> TASK TO COMPLETE:
Show each line of the records in which the word "orange" occurs.
======== DATA SECTION ========
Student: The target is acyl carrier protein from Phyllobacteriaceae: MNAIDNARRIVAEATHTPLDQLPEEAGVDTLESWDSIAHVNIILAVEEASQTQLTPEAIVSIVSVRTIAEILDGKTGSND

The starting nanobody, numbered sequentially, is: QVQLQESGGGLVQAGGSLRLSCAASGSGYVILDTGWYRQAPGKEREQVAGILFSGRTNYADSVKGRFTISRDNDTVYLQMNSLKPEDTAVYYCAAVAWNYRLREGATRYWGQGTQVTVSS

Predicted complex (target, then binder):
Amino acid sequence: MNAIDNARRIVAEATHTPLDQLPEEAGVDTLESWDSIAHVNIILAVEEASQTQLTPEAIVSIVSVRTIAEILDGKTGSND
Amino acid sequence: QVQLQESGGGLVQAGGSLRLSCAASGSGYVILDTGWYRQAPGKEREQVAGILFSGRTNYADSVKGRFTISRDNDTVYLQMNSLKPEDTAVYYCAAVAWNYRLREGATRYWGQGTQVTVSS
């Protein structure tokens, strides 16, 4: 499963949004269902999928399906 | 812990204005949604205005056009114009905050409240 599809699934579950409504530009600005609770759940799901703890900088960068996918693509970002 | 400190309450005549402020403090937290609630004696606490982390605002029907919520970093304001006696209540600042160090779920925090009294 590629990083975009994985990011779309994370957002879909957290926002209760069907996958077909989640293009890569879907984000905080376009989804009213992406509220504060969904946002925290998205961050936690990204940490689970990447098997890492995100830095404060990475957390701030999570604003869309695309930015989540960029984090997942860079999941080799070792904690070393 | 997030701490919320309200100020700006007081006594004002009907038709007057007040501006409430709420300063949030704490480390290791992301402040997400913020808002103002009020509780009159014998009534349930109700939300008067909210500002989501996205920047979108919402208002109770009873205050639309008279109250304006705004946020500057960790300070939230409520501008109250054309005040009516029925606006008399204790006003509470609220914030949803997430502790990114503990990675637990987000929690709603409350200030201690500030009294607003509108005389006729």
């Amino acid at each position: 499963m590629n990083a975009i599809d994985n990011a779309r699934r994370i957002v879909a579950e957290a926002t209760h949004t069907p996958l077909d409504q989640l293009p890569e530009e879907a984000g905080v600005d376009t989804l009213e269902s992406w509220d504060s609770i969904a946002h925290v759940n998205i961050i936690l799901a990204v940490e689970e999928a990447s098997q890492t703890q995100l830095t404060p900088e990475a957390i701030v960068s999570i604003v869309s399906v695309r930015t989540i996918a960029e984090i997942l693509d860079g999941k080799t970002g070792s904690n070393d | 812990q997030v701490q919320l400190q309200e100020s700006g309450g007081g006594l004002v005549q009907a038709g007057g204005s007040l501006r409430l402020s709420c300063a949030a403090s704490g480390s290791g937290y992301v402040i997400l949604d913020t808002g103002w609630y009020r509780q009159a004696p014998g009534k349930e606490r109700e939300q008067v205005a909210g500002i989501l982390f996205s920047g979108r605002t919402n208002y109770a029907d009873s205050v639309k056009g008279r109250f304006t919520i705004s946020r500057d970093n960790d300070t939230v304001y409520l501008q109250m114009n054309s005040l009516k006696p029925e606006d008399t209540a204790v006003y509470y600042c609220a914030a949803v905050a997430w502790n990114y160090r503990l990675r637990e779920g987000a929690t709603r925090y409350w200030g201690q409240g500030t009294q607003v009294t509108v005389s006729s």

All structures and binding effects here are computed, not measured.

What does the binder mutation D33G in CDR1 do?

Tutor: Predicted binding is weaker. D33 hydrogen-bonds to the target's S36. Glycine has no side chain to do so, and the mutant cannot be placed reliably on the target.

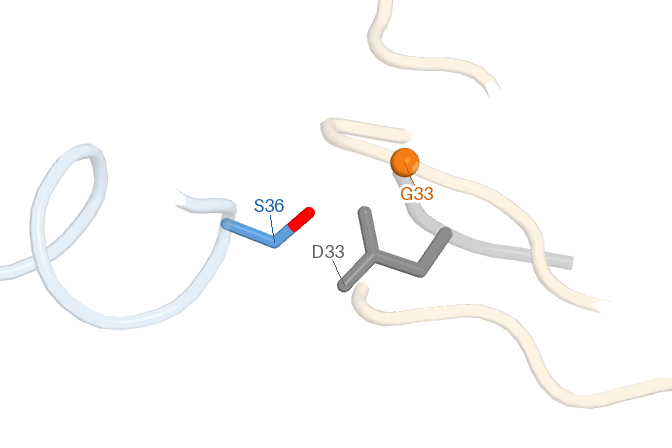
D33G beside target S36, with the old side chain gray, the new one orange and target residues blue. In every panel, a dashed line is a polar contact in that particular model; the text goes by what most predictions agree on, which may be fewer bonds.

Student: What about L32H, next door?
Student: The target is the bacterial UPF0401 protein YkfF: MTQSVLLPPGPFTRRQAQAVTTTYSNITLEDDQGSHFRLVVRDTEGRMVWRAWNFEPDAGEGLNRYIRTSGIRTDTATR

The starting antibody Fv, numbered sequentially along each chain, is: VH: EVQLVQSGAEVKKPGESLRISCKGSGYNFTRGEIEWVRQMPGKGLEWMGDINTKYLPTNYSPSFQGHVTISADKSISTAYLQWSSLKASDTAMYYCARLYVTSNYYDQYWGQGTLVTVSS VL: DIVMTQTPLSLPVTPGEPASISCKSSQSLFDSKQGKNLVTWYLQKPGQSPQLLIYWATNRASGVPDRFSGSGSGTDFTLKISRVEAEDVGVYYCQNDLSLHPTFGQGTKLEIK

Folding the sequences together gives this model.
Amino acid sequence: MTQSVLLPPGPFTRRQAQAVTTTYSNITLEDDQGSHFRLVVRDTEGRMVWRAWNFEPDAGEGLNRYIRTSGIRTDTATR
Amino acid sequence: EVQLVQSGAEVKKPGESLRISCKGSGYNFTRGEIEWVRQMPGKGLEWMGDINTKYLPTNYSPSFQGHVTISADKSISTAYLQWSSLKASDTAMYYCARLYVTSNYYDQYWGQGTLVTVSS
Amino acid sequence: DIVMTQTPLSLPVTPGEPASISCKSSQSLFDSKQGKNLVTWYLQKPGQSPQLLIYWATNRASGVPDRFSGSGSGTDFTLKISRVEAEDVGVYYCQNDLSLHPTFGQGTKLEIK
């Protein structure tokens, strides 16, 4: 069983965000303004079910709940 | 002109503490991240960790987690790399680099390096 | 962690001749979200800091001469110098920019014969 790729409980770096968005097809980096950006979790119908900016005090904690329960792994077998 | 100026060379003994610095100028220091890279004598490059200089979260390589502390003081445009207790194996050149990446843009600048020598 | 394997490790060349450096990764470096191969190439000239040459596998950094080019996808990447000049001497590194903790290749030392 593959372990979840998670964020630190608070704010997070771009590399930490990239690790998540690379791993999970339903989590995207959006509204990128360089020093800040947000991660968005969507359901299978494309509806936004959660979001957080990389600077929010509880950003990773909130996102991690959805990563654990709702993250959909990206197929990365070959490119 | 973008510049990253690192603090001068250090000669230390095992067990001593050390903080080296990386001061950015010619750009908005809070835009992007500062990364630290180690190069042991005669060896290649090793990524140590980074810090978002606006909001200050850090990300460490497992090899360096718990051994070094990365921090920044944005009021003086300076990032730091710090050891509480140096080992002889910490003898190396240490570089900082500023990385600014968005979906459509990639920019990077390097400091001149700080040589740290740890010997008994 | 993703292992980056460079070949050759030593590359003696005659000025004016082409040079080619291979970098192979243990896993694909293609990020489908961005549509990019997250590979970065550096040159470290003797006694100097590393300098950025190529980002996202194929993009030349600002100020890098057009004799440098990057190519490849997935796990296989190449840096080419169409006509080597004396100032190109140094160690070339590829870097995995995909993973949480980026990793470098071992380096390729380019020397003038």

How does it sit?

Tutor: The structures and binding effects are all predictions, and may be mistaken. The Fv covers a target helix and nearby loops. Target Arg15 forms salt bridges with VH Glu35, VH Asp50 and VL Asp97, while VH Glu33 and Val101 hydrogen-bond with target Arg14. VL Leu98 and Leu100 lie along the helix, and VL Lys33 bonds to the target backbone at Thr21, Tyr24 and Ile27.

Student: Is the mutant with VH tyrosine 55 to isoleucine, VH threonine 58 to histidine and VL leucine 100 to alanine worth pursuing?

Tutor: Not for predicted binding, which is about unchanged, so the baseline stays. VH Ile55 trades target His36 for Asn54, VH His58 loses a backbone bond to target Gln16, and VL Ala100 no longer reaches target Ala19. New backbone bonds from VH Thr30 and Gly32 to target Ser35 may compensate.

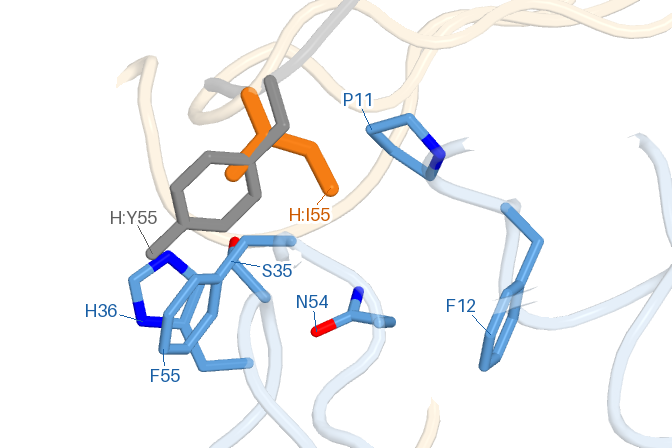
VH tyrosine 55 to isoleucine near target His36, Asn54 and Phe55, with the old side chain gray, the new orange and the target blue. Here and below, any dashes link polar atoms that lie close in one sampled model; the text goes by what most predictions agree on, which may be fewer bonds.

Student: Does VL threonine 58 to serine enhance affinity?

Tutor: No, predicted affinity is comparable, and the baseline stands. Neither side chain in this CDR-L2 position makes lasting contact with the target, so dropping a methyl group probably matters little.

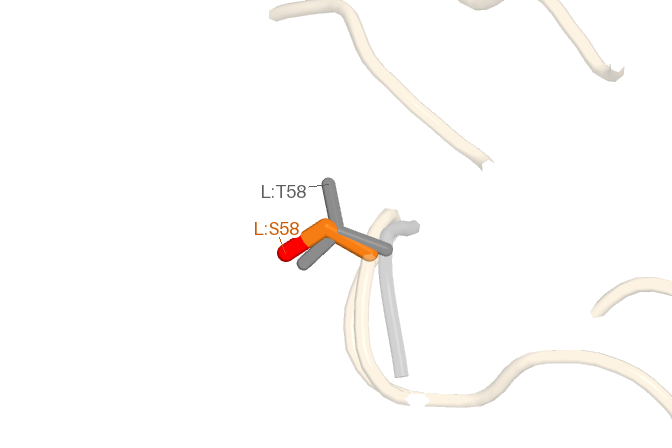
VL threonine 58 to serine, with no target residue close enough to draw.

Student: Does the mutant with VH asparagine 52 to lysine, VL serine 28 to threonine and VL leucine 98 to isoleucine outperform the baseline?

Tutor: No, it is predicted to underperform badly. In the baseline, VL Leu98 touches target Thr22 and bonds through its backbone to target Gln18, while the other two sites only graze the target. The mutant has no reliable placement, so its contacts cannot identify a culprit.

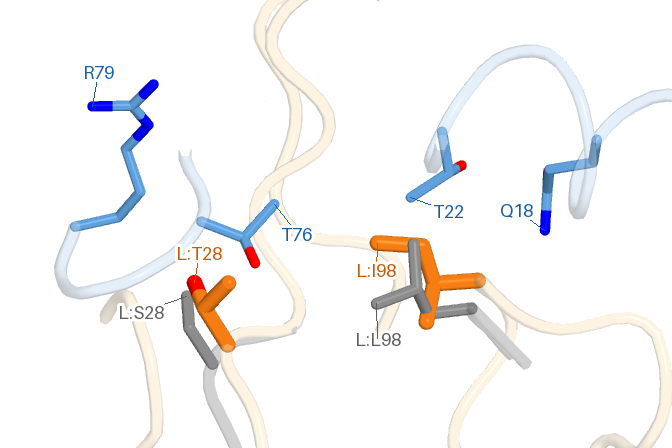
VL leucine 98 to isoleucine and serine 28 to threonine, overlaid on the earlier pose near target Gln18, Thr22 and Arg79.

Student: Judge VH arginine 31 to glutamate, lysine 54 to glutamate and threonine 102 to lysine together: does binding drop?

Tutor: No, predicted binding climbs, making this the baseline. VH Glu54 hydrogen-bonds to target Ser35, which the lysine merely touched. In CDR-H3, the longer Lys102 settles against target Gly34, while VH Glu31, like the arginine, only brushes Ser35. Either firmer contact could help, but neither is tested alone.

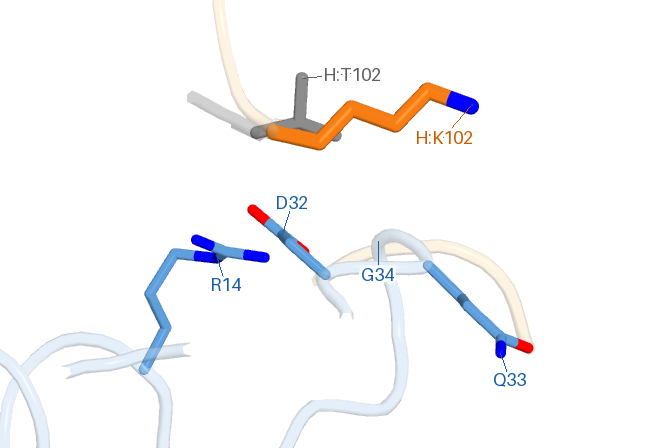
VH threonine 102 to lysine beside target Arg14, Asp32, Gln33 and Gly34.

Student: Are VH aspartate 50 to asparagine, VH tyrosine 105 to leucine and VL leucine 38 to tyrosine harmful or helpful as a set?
========
> YOUR RESPONSE:
D33G beside target S36, with the old side chain gray, the new one orange and target residues blue. In every panel, a dashed line is a polar contact in that particular model; the text goes by what most predictions agree on, which may be fewer bonds.
VH tyrosine 55 to isoleucine near target His36, Asn54 and Phe55, with the old side chain gray, the new orange and the target blue. Here and below, any dashes link polar atoms that lie close in one sampled model; the text goes by what most predictions agree on, which may be fewer bonds.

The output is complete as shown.